VSEPR theory predicts molecular shapes based on repulsive forces between electron pairs. According to VSEPR theory, electron pairs around a central atom maximize the distance between them.

Valence shell electron-pair repulsion (VSEPR) theory is a covalent bond theory that uses the repulsive forces between single electrons and pairs of electrons about the central atom to predict their relative positions around the atomic nuclei. According to VSEPR theory, electron pairs around a central atom repel each other. Because of the repulsion between electrons, the shape with minimum energy is the one in which the distance between electron pairs is maximized. Therefore, the shape with the lowest energy is likely to be the actual form of the molecule. Electron pairs can either be inside a bond between atoms or exist as a lone pair.

There are generally between two and six electron pairs (either in the bonds of bonding atoms or as lone pairs) around any central atom, and the electron pairs can be arranged in either of five ways, each with a different geometry.

Electron-pair geometry is the shape description for all electron pairs (bonding and nonbonding) about a central atom. Electron-pair geometry maximizes the distance between every pair of electrons around a central atom. For example, if there are three pairs of electrons, increasing the angle between two electron pairs in a trigonal planar arrangement would push one of the pairs closer to the third pair, which would increase the potential energy of the third pair. When the distance between all of the electron pairs is maximized, the potential energy of the system is at a minimum. Systems always favor a position of minimum energy, so arrangements that maximize the distance between atoms and/or lone pairs are favored. Generally, large angles represent a greater degree of separation and are more favorable. Angles of 90° are least favorable.

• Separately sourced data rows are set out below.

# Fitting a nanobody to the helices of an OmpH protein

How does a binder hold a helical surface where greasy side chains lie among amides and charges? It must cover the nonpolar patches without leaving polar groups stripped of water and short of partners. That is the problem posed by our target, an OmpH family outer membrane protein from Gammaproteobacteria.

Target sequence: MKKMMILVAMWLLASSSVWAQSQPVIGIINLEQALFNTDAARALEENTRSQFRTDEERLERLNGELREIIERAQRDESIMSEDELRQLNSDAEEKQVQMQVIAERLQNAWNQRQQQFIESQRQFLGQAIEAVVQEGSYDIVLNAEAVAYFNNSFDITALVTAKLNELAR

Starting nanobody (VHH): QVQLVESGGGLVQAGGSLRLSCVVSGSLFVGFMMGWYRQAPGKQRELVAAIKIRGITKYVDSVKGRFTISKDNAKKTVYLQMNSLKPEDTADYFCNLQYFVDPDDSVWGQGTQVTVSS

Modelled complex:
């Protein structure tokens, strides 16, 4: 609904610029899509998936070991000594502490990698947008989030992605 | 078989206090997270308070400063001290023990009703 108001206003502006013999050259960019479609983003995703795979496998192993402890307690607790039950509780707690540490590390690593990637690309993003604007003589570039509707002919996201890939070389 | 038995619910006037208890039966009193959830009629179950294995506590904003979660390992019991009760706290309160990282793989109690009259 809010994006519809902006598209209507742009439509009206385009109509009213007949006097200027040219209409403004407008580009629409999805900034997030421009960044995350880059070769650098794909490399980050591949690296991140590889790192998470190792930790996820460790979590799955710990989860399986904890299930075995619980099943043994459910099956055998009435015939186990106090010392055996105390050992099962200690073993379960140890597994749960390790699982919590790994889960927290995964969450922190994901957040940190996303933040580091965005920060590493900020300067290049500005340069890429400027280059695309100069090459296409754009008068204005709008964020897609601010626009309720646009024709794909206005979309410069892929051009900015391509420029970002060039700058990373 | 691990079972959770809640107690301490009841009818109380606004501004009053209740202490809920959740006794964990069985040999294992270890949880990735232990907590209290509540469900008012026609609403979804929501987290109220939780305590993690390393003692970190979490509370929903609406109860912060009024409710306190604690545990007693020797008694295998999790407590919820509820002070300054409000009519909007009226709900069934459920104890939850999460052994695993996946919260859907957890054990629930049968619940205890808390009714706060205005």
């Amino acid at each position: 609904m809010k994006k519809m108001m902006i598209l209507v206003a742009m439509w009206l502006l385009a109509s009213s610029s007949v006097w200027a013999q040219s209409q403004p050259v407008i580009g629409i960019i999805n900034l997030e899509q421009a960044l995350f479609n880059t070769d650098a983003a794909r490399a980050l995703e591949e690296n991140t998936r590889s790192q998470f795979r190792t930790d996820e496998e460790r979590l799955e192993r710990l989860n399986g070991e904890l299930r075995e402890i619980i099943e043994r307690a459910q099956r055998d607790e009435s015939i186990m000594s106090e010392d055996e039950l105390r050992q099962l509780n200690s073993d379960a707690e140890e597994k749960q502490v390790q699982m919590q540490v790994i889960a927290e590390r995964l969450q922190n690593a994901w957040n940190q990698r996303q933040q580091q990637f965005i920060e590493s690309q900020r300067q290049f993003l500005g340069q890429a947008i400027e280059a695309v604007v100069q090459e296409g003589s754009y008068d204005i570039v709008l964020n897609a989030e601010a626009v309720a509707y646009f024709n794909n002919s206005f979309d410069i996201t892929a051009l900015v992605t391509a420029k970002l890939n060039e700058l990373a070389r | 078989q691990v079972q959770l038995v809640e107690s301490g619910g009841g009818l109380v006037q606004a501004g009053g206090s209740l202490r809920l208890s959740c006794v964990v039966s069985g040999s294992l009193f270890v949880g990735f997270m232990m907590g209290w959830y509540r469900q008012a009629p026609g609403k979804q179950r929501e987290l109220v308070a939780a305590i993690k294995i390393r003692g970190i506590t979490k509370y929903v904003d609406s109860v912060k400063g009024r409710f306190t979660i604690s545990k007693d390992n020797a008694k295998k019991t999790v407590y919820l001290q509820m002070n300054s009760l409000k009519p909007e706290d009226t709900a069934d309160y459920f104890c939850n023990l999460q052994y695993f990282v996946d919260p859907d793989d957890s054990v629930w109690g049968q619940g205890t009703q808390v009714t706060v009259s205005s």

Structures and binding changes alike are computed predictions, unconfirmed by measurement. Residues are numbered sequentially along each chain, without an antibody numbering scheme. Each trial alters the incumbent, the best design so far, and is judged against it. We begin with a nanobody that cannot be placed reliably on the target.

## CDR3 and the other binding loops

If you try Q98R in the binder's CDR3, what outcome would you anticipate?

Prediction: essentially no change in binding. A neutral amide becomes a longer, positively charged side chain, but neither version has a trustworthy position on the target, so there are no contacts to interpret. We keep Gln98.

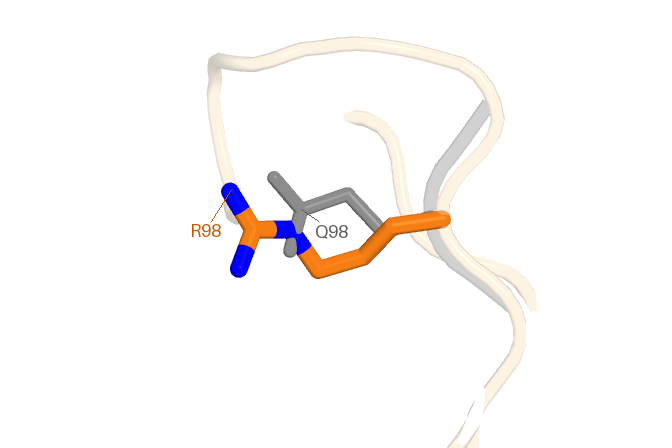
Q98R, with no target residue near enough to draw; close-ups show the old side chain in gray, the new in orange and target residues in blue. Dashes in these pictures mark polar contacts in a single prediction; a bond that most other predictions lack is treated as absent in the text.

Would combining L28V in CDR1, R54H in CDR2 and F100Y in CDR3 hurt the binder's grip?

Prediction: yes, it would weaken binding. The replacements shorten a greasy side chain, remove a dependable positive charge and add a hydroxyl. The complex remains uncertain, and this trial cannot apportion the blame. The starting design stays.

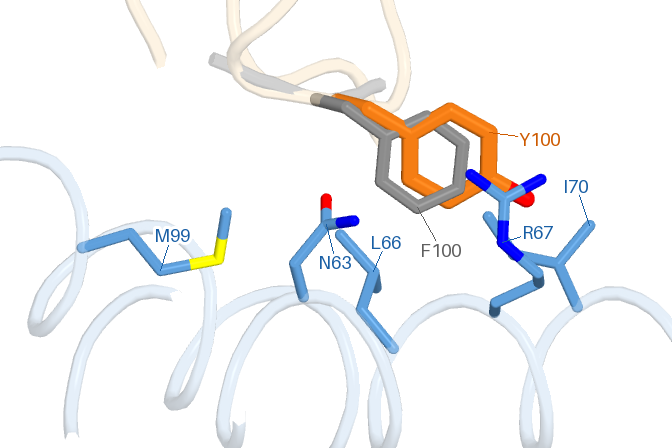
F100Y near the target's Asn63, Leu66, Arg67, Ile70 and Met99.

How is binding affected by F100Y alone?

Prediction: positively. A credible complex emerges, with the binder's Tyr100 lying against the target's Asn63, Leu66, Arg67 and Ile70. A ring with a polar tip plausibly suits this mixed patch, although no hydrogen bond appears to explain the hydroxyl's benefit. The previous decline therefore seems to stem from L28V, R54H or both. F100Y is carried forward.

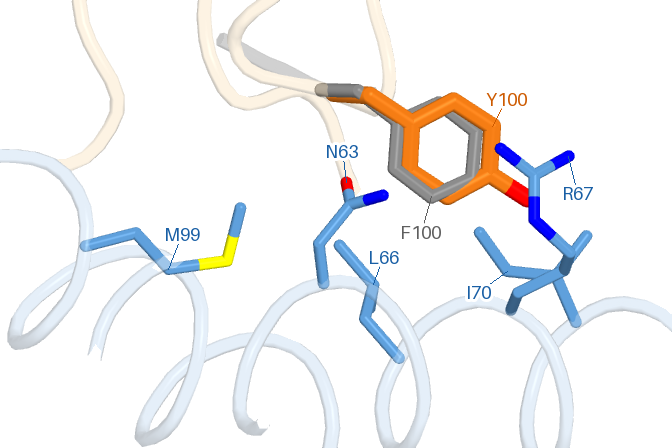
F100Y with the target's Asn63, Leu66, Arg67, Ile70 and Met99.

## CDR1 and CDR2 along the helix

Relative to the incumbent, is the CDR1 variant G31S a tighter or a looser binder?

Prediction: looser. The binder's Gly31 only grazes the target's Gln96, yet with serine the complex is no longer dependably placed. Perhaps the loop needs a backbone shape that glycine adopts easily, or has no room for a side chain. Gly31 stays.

### VSEPR Electron-Pair Configurations

Number of Electron Pairs Electron-Pair Geometry Geometry Geometry Definition Angle Between Electrons
2 Linear
Electron pairs form a straight line with the central atom. 180°
3 Trigonal planar
Electron pairs are arranged evenly around the central atom and are in the same plane as the central atom. 120°
4 Tetrahedral
Electron pairs are arranged around the central atom such that they are located at the four corners of a tetrahedron. 109.5°
5 Trigonal bipyramidal
Electron pairs are arranged such that they are located at the corners of a trigonal bipyramid around the central atom, like two triangular pyramids aligned base to base. 90° and 120°
6 Octahedral
Electron pairs are arranged such that they are located at the corners of an octahedron around the central atom, like two square pyramids aligned base to base. 90°

The number of electron pairs around the central atom determines the molecular geometry.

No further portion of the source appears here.